Volviendo del huerto, hombres de amarillo cuidan el paso en una rotonda. Dalila se levanta del asiento como un resorte, alza su teléfono. Anima la competición al grito de “¡Vamooooooooooos!”. Maillots naranjas, amarillos, verdes cruzan a una velocidad del infierno, seguidos por una caravana de patrocinadores con ruedas de bici a cuestas. “¡Parecen hormigas! Mira como van todos juntos”, grita mientras envía los 46 segundos de grabación que tarda el pelotón en pasar por delante de nosotras a sus hijos en Honduras, como suele hacer cuando algo le llama la atención.
Poco después llegamos a Casa Basoa, un caserío de cuatro plantas, cuyos suelos de madera recia crujen entre grandes cristaleras y altos techos de escaleras señoriales, y que rodeada de robles y castaños, ya es un centro cultural, un lugar de activismo, una residencia y un centro de acogida de mujeres defensoras de derechos humanos: Dalila, la primera de ellas.

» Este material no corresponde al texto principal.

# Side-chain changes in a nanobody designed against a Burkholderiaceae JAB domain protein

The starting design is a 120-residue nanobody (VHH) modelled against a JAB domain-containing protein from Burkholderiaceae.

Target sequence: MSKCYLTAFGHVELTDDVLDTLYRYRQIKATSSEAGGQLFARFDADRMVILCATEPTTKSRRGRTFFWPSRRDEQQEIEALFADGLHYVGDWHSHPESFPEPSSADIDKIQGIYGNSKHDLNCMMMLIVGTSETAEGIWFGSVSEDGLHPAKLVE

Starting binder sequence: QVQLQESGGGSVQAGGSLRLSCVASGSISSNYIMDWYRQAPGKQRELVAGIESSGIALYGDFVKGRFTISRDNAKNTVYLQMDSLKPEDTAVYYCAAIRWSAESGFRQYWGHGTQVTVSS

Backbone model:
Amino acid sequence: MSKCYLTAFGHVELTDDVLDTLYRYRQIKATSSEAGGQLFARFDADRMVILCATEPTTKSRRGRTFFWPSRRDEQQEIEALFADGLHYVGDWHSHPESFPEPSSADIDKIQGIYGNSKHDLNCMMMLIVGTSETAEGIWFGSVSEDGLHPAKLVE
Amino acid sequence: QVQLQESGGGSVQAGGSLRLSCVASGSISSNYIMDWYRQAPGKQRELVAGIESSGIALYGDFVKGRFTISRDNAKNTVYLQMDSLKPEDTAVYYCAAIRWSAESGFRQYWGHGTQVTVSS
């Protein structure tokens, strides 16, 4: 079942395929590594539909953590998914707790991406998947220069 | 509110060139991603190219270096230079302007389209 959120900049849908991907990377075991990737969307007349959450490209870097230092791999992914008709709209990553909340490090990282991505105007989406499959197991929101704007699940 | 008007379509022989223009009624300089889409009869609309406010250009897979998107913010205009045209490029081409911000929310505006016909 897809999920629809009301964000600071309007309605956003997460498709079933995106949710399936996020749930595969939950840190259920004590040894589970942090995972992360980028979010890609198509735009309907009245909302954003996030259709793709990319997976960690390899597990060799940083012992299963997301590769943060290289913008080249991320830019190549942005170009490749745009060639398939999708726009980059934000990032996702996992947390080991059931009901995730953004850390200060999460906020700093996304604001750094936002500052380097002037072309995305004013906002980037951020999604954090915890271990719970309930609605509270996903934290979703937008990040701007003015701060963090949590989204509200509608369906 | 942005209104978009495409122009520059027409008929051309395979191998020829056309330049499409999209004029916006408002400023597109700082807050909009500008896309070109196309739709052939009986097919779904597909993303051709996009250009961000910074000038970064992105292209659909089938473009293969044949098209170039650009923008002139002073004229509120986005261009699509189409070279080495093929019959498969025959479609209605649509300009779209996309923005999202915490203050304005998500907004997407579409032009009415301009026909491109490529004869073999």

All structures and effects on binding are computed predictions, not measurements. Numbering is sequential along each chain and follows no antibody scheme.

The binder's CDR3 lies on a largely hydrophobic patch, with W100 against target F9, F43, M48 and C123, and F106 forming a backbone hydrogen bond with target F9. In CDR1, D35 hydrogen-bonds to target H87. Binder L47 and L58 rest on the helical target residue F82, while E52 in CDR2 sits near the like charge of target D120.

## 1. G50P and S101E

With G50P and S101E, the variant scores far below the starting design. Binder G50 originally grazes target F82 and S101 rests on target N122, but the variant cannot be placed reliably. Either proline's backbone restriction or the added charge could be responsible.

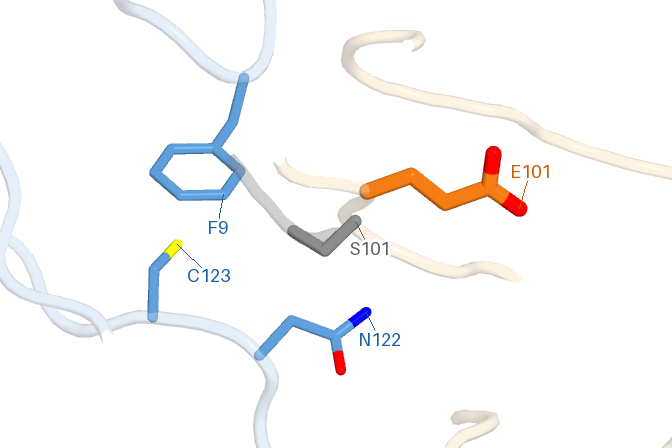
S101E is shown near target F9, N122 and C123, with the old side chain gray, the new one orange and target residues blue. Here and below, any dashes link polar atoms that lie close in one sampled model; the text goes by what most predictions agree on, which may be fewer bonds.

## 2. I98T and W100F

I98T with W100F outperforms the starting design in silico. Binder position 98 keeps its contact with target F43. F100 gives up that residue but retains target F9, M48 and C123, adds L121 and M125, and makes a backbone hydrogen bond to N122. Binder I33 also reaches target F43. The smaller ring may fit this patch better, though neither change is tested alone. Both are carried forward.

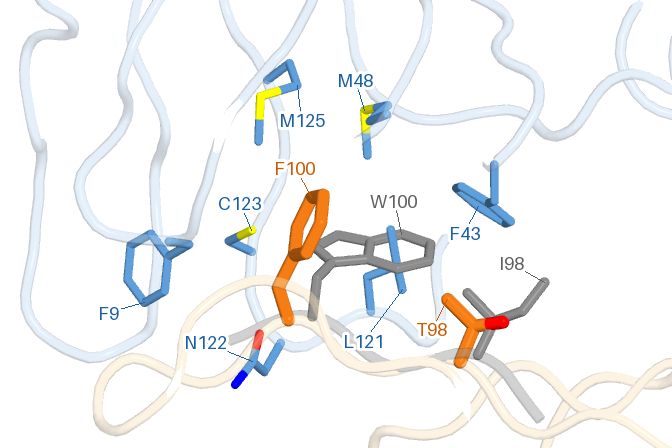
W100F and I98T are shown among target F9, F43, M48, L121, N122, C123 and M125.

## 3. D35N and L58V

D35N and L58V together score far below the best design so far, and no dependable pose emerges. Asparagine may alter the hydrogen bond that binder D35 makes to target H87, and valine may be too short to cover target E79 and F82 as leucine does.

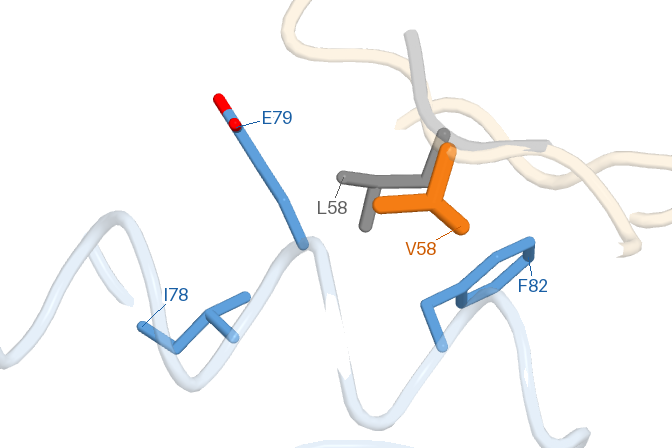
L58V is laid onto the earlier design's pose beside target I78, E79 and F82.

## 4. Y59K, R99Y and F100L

Al día siguiente, después de una jornada intensa y de cinco horas de sueño que habrán bastado para que sea un nuevo día, poco antes de meter su bolsa en el maletero para ir al aeropuerto, a hablar con la embajada, a reunirse con grupos parlamentarios y con organizaciones en Barcelona, Madrid y Zaragoza, me enseña su río y su árbol. Ese río, que arrastra las penas y trae agua fresca, y ese árbol, cuyas raíces, sueña, conectan con los de su tierra, allí donde los presos esperan juicio de la Corte Suprema en diciembre de este año.
Entre pinturas, cables, azadones y trasiego de gente que se reúne en domingo para desarrollar trabajos comunitarios —o auzolan— Dalila pinta una pared. Entre los “¡No encuentro el cable!”, “¡Búscalo mejoooooor!” avizora una granja de gallinas ponedoras y de carne para alimentar la red de economía social de Arratia, y entre la piscina y el jardín ve a sus tres hijos corriendo, jugando, yendo a la escuela, aprendiendo del valor de los pueblos defendiendo su vida, lúcidos y despiertos y pasando de mano en mano, sin miedo a los sicarios o al plomo de la Montaña.
*La producción de esta crónica contó con el apoyo de la Fundación Gabriel García Márquez.